Let:
- $x_i > 1$ be any odd integer that is not divisible by $3$
- $\nu_2(x)$ be the 2-adic valuation of $x$
- $x_{i-1} = \begin{cases} \text{undefined}, && \text{if }x_i\equiv 0 \pmod 3\\ \frac{4x_i - 1}{3}, && \text{if }x_i\equiv 1 \pmod 3\\ \frac{2x_i - 1}{3}, && \text{if }x_i\equiv 2 \pmod 3\\ \end{cases}$
When defined, $x_{i-1}$ is an odd integer such that $x_i$ results from applying the collatz operation for odd integers since:
$$x_i = \frac{3x_{i-1} + 1}{2^{\nu_2(3x_{i-1}+1)}}$$
Note: Details on the collatz operation for odd integers are found in this Wikipedia article.

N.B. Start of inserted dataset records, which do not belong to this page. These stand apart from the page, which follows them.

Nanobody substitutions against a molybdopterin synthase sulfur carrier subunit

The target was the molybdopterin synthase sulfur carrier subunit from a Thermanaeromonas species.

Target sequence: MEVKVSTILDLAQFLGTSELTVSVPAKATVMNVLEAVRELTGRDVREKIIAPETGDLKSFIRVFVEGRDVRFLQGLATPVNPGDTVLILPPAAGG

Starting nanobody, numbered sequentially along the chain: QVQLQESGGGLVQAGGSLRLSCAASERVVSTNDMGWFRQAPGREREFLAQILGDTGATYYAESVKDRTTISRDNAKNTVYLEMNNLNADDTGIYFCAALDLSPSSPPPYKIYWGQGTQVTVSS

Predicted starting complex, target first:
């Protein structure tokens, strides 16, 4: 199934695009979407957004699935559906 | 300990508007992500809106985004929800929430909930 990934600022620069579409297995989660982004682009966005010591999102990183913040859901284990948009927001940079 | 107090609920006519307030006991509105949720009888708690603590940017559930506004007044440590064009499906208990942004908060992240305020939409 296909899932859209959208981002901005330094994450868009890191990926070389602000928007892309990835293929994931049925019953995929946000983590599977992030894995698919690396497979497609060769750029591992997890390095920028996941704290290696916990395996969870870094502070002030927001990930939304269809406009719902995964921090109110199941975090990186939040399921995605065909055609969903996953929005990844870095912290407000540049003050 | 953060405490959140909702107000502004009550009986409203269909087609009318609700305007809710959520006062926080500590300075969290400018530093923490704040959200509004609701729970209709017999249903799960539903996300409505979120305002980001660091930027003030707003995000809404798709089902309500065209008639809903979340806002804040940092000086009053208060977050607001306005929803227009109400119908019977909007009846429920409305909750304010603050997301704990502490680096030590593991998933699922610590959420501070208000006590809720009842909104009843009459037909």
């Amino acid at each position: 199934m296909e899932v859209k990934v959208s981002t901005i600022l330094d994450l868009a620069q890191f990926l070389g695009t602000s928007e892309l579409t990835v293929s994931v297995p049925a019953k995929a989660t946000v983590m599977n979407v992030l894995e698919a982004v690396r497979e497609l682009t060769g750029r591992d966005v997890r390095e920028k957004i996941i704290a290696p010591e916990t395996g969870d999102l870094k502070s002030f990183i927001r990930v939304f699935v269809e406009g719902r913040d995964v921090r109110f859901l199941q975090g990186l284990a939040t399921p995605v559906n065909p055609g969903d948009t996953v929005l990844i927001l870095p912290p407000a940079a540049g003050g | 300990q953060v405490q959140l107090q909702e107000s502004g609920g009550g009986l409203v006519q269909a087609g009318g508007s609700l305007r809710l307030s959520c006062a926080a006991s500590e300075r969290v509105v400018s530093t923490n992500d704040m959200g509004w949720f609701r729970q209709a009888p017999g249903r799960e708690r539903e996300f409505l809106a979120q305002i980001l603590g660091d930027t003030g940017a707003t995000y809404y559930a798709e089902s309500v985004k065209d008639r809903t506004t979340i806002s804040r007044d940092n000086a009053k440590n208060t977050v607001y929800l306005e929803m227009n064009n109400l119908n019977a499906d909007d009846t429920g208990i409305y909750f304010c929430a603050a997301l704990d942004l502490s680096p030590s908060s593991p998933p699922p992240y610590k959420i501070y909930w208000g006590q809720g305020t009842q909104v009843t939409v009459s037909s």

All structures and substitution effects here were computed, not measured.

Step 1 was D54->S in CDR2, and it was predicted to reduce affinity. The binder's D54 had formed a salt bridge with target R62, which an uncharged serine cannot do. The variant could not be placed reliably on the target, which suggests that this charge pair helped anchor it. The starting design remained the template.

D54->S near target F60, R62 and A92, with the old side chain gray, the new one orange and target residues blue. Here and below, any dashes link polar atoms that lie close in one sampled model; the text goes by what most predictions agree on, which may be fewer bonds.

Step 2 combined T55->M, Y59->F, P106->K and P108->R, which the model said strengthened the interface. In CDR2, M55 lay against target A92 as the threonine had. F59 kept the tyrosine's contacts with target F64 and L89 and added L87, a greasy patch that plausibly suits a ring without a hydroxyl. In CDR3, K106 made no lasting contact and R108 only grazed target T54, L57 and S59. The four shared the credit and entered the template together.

Since each $x_{i-1}$ is either divisible by $3$ or it has a predecessor $x_{i-2}$, for any $x_i$, either there exists an integer $c$ where $x_{i-c} \equiv 0 \pmod 3$ or there is an infinite sequence where no such $c$ exists.
It seems to me that it should be straight forward to show that $c$ exists for any such $x_i$. When I try to prove this, I am finding that the argument is trickier than I expected.
Is there a straight forward argument to show that there always exists some integer $c$ so that the sequence is never infinite. Or is this problem more challenging than it would appear on first glance?
I checked the Wikipedia article on the Collatz conjecture in reverse but did not find any information related to my question.
Update: Added $x_i > 1$ which was implied since for $x_i=1$, $\dfrac{4(1)-1}{3}=1$ and $x_i=-1$, $\dfrac{2(-1)-1}{3}=-1$.
Update 2: Restated the title to replace "Collatz Operation in reverse" with the "following operation" which is then defined in the question.
Gottfried Helms has pointed out that this statement was not accurate.